Stored dataset items
-- Opening Marker --

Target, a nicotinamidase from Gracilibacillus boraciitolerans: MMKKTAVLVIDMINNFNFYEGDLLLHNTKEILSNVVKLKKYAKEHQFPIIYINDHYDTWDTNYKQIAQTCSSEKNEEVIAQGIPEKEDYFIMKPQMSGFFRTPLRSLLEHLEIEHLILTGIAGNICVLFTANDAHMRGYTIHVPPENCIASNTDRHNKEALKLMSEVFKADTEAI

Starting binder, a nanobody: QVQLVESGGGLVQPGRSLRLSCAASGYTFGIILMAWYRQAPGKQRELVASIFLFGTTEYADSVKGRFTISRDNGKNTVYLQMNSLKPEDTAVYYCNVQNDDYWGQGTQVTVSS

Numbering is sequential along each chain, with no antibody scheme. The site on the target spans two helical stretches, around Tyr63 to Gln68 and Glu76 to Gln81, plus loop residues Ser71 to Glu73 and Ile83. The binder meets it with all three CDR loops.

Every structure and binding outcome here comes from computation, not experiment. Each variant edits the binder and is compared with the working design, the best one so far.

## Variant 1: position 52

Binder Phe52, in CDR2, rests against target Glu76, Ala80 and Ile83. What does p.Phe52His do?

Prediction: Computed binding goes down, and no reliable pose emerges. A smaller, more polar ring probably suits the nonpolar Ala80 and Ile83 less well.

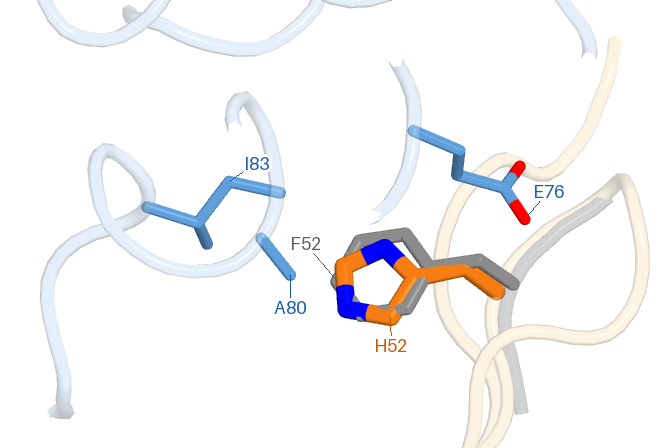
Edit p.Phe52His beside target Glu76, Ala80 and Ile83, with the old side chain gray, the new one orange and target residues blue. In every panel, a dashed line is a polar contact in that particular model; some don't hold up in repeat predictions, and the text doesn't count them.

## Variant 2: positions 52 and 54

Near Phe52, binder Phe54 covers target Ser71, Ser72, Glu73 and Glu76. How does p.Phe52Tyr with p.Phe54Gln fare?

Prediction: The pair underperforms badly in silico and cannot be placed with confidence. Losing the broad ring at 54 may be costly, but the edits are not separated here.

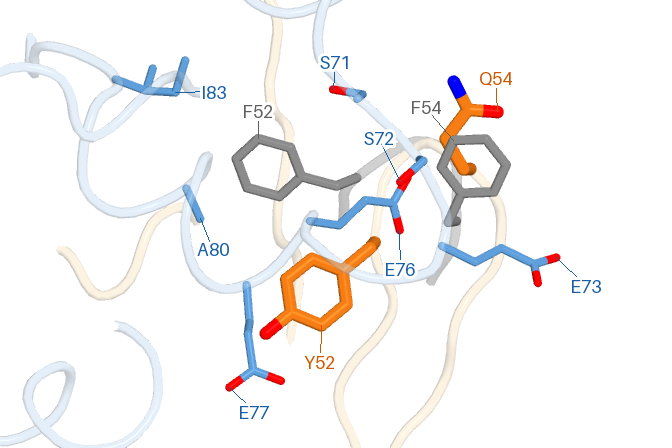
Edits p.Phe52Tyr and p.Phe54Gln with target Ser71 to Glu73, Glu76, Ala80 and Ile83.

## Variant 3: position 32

-- Closing Marker --

- _The task_
The word "here" appears in some of the lines above. Copy those lines.

- _Exercise output_
Every structure and binding outcome here comes from computation, not experiment. Each variant edits the binder and is compared with the working design, the best one so far.
Prediction: The pair underperforms badly in silico and cannot be placed with confidence. Losing the broad ring at 54 may be costly, but the edits are not separated here.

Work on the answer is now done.